18 and 21 how did they become *legal*?

I tried searching Cecil’s archive’s and found nothing.

What is the origin behind the ages 18 and 21 as “legal” age?

Why 18? Why 21? What made whomever persons or party arrive at these specific numbers as being legal?
(you can even toss in 15 if you want to include driver’s & work permits)

Why did they pick those magical numbers? Well you’ve got to draw a line somewhere, and those ages probably sounded about right at the time and in that place. The relevant ages vary in the different American jurisdictions, of course. Except for the 21-year drinking age, for which you can thank that virtuous defender of state’s rights, Ronald Reagan, who signed into law 23 U.S.C. 158.

Other ages are sometimes used.

Before the universal 21 drinking age, Idaho used to have a drinking age of 19, which I thought made a lot of sense - two major “buffer zones” into adulthood in this country are college and the military. You should be able to start doing the things adults do when you enter those zones, often at age 18 or so, following high school. 21 is too high an age.

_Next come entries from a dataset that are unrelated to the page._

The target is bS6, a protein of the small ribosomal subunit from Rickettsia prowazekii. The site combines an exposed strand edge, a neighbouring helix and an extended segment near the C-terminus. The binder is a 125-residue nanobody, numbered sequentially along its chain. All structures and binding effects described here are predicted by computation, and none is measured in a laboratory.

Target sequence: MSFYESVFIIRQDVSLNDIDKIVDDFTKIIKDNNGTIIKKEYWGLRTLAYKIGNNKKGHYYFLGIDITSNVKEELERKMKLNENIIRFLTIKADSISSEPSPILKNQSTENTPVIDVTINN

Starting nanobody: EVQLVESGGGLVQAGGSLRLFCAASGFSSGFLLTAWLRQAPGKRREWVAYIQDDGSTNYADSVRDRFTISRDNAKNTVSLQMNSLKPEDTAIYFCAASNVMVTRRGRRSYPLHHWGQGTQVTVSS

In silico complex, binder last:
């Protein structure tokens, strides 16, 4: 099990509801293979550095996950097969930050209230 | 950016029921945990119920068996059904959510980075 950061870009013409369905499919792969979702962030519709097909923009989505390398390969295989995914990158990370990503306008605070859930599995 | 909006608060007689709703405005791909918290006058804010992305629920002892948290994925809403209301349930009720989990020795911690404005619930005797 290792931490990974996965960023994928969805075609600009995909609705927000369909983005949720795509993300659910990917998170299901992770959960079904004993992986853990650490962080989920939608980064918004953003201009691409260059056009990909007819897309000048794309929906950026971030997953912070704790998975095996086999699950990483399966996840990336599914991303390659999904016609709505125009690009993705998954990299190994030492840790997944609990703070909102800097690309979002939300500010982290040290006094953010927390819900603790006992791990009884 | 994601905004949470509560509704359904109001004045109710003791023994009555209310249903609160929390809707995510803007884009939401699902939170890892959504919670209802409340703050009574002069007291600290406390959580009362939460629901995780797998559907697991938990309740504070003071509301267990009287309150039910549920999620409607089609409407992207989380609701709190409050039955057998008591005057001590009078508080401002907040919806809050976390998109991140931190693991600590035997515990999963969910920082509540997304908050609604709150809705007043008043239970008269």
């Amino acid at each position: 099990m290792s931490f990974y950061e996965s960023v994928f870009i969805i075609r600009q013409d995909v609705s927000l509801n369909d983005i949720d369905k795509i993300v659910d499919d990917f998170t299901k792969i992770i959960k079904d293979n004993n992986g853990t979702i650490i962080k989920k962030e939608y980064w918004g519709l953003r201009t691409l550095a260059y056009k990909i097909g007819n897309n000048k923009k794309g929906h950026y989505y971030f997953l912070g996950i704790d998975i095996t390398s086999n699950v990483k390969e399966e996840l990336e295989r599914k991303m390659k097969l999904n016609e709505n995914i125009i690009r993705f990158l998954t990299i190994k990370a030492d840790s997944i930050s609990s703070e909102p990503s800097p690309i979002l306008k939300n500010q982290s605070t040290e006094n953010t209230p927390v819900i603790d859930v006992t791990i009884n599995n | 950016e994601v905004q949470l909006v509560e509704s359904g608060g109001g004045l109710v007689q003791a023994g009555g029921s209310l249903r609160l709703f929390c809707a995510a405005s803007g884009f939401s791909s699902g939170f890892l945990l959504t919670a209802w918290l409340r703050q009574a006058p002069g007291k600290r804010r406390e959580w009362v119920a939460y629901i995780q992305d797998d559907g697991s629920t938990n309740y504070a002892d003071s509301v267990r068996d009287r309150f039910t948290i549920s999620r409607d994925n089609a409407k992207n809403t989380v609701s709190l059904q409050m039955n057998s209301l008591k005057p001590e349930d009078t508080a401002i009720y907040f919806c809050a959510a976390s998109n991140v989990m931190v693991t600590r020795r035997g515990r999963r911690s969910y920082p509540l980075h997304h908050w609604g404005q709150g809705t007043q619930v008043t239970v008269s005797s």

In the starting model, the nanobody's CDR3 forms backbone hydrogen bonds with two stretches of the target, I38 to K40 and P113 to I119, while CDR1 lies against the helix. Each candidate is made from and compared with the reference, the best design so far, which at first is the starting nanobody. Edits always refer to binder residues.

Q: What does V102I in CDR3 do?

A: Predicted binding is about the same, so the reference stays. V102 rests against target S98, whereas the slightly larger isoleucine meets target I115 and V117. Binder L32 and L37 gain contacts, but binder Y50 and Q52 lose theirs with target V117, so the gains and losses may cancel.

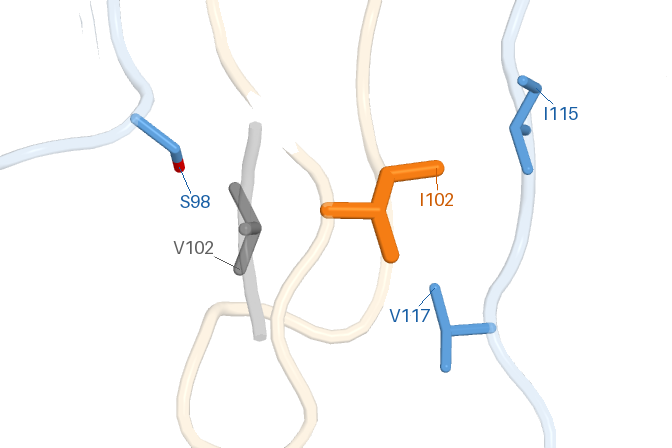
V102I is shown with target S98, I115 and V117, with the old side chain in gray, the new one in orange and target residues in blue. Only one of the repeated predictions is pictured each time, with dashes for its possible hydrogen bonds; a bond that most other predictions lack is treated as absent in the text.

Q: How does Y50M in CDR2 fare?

On the other hand, you really do not want high school students to be of drinking age, and too many high school kids will hit 18 before they graduate. 19 is a good compromise.

I’ve been wondering that for a long time also. It does seem rather arbitrary.

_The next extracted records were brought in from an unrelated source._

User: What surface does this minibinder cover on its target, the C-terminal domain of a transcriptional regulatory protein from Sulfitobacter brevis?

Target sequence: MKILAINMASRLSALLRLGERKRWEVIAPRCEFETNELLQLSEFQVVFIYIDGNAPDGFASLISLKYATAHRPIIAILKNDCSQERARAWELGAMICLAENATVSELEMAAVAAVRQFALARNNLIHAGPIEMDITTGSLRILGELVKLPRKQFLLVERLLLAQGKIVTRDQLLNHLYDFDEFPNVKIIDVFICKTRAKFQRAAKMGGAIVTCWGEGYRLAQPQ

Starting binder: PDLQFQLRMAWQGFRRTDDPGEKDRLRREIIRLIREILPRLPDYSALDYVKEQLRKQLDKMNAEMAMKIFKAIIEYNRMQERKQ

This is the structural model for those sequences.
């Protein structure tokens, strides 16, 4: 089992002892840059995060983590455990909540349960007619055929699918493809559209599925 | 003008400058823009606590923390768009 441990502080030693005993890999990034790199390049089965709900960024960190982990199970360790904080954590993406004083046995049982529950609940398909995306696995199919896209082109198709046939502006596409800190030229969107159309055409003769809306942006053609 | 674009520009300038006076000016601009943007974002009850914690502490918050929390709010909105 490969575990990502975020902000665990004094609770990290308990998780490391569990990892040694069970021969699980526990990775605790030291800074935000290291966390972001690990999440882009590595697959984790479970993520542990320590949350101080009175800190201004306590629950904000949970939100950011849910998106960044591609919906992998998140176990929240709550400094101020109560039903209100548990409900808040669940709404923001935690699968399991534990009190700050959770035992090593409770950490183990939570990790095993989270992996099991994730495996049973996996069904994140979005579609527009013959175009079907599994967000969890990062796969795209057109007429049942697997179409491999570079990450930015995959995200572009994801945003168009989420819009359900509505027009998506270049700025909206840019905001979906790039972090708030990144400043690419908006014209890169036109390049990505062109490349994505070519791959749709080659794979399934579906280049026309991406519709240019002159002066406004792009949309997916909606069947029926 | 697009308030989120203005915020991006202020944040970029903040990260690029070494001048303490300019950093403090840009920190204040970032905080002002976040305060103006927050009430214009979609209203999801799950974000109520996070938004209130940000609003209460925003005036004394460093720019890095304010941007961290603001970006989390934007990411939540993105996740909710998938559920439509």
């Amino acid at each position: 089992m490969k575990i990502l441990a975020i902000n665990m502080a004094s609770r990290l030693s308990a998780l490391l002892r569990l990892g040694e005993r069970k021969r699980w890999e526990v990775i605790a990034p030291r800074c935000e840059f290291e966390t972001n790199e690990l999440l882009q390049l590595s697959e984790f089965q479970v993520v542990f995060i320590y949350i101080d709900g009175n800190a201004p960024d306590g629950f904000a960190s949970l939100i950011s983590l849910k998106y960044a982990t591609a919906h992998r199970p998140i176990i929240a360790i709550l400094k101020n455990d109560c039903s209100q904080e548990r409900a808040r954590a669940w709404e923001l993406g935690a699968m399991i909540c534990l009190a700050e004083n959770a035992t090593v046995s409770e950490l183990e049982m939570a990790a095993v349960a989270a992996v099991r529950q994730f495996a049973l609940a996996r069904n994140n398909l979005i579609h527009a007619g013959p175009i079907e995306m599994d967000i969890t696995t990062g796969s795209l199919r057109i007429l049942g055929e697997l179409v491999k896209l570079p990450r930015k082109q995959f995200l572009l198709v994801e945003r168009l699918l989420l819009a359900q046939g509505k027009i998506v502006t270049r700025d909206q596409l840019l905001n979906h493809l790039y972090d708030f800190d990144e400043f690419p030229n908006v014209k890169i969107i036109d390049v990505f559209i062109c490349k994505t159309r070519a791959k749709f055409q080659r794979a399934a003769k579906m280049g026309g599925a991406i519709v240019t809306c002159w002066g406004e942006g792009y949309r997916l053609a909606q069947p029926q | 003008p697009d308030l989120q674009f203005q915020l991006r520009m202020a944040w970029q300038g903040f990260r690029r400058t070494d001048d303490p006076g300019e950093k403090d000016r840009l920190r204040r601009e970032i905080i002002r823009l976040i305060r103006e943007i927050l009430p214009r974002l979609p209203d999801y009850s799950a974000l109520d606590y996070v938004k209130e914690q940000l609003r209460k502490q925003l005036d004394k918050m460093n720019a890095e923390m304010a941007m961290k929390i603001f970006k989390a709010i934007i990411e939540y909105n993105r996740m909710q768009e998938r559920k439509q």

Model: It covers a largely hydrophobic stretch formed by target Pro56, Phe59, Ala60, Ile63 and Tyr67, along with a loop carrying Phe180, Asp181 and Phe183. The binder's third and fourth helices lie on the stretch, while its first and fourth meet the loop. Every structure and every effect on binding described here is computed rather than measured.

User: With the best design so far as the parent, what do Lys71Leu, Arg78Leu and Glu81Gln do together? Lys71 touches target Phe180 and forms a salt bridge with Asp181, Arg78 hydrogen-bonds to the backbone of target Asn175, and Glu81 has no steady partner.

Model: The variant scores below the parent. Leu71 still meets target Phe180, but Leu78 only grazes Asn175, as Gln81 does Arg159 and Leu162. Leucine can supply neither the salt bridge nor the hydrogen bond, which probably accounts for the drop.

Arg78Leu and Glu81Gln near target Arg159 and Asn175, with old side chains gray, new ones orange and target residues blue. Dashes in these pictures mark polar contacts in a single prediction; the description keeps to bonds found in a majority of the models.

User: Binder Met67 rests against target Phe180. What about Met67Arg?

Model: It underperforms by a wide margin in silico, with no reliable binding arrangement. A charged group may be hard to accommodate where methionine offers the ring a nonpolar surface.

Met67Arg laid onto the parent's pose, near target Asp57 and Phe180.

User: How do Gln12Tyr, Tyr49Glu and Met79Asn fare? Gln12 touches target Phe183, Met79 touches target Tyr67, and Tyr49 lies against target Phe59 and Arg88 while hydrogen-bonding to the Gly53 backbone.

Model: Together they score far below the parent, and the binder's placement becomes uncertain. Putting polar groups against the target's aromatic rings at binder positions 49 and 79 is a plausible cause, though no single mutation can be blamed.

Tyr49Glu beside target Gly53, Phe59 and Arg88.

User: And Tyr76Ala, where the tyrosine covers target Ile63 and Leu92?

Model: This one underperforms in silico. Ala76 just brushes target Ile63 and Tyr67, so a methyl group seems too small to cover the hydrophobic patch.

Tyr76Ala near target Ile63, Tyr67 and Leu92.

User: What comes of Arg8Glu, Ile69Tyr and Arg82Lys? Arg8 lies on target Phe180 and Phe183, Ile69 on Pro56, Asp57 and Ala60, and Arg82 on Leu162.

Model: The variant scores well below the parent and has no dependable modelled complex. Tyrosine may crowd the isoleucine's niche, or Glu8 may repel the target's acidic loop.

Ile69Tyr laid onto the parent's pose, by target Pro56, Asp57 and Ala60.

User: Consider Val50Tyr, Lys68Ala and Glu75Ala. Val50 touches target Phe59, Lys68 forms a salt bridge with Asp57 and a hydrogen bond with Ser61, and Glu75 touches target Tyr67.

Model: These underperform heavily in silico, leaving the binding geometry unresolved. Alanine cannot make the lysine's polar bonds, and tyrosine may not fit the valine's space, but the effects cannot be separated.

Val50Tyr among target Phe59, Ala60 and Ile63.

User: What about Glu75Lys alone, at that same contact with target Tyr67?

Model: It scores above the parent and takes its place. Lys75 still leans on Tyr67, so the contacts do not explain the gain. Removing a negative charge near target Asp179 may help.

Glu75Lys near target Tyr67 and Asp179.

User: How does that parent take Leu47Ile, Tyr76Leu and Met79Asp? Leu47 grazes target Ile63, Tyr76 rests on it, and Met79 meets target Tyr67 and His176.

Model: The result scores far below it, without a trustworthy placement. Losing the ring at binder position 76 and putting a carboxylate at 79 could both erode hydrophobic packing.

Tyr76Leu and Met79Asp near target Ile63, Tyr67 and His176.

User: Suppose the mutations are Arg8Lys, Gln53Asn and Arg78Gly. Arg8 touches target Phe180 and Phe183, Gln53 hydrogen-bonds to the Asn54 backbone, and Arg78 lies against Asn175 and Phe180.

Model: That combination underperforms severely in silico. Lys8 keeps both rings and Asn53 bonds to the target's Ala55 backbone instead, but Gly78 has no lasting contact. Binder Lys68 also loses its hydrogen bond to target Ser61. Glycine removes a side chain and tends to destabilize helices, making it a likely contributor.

When, exactly, do you become an adult? Is it 18? If so, how can you be considered an adult, have the right to vote, right to smoke, right to buy pornography, but you can’t buy alcohol? That makes no sense.

WAG:

Eighteen is the age when most people have graduated high school. If they don’t go to college and they do leave their parents house, then they need the rights of an adult to survive.

Twenty-one is tougher. Perhaps TPTB didn’t like the thought of teens (technically people up to 19 years old) having access to alcohol. Twenty would have done it, but then maybe they thought a buffer year between teenagehood and drinking adulthood was needed. Hence 21. Also on a numerogical standpoint, 21 is a charmed number. It’s the product of 2 numbers - 3 and 7 - that have held mystical signifigance for millennia.

A WAG regarding why 21 was traditionally chosen.

(At least I’m assuming that this was the “traditional” milestone, because I seem to remember a great deal of controversy in the 70s when Ontario lowered the age to 18, and then a couple years later raised it to 19. For drinking, at least. You can still vote at 18.)

This milestone is referred to as the “age of majority”. Was 21 more or less the median age at the time when this milestone was chosen, and thus it was chosen because it defined the older half of the population?

Of course, this would be going back a ways, but might be the reason.